Try it = Copy whichever lines of the data hold the word "step".

___ Information supplied ___

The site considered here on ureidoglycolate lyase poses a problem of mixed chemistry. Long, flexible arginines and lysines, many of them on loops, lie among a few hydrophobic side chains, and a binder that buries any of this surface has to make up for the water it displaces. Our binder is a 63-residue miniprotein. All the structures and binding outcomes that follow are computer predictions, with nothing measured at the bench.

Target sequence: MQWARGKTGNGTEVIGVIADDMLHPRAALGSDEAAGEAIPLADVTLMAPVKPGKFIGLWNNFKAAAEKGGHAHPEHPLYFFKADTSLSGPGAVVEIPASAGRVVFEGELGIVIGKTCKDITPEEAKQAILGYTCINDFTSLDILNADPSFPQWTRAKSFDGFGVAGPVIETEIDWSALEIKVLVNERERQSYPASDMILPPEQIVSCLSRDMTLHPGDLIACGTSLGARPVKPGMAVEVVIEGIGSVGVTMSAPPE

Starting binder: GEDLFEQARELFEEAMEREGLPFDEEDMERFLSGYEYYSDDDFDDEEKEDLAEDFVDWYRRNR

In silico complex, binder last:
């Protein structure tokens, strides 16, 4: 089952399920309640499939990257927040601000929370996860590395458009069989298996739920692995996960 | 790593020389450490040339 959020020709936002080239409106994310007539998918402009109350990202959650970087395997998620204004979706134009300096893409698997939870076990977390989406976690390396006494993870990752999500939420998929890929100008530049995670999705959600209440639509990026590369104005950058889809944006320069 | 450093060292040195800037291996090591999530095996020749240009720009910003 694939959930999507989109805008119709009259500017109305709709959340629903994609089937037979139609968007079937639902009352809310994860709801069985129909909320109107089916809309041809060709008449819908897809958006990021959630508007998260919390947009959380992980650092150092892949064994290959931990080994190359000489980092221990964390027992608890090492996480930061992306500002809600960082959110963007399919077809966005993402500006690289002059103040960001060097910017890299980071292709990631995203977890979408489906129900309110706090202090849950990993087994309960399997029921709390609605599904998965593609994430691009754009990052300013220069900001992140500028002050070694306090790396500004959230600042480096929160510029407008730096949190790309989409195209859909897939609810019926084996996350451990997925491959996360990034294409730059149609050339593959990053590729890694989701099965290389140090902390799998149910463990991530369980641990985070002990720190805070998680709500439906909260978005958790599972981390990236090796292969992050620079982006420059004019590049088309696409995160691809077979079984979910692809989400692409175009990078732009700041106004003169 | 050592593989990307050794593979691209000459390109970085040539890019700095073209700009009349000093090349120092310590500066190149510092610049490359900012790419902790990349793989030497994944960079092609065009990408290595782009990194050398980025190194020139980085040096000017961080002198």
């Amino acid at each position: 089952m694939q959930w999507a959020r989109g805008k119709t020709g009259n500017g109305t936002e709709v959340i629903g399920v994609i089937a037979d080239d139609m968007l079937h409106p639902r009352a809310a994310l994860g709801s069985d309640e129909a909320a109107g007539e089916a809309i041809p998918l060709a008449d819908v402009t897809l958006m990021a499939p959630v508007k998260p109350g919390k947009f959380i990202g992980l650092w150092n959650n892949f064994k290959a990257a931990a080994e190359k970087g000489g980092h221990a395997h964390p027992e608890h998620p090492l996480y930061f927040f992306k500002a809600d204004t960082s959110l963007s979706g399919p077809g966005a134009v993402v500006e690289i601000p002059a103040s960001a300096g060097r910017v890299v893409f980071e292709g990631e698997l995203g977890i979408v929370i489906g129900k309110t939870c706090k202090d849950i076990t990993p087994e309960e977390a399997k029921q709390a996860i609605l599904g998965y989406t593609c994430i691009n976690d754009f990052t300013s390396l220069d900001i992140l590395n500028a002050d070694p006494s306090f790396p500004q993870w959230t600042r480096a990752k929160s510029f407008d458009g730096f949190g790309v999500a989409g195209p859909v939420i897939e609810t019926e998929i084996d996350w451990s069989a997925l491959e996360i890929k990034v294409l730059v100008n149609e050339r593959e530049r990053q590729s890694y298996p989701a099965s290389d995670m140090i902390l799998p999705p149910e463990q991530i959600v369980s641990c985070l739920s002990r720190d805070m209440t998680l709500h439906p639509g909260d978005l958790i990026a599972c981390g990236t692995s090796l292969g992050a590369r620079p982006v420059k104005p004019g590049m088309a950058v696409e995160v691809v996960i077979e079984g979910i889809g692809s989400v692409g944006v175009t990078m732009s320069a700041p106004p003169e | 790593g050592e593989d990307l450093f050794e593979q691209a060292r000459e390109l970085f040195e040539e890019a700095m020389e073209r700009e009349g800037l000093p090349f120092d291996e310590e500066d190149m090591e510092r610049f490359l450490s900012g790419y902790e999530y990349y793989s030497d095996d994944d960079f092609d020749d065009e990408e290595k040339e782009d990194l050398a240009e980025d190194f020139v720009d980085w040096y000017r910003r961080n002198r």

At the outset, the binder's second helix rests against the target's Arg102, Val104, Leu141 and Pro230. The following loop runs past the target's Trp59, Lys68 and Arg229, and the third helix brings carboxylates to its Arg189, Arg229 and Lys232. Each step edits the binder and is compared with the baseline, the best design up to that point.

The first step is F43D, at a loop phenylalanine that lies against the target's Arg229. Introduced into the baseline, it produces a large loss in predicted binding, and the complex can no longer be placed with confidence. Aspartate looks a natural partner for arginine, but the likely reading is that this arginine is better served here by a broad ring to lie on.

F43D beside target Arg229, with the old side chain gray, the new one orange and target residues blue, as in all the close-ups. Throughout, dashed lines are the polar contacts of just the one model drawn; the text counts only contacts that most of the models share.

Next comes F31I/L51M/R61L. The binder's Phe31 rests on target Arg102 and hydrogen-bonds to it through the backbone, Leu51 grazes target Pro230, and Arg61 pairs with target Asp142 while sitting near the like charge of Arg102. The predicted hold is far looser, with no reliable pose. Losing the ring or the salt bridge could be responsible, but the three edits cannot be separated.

___

Result of the task =
At the outset, the binder's second helix rests against the target's Arg102, Val104, Leu141 and Pro230. The following loop runs past the target's Trp59, Lys68 and Arg229, and the third helix brings carboxylates to its Arg189, Arg229 and Lys232. Each step edits the binder and is compared with the baseline, the best design up to that point.
The first step is F43D, at a loop phenylalanine that lies against the target's Arg229. Introduced into the baseline, it produces a large loss in predicted binding, and the complex can no longer be placed with confidence. Aspartate looks a natural partner for arginine, but the likely reading is that this arginine is better served here by a broad ring to lie on.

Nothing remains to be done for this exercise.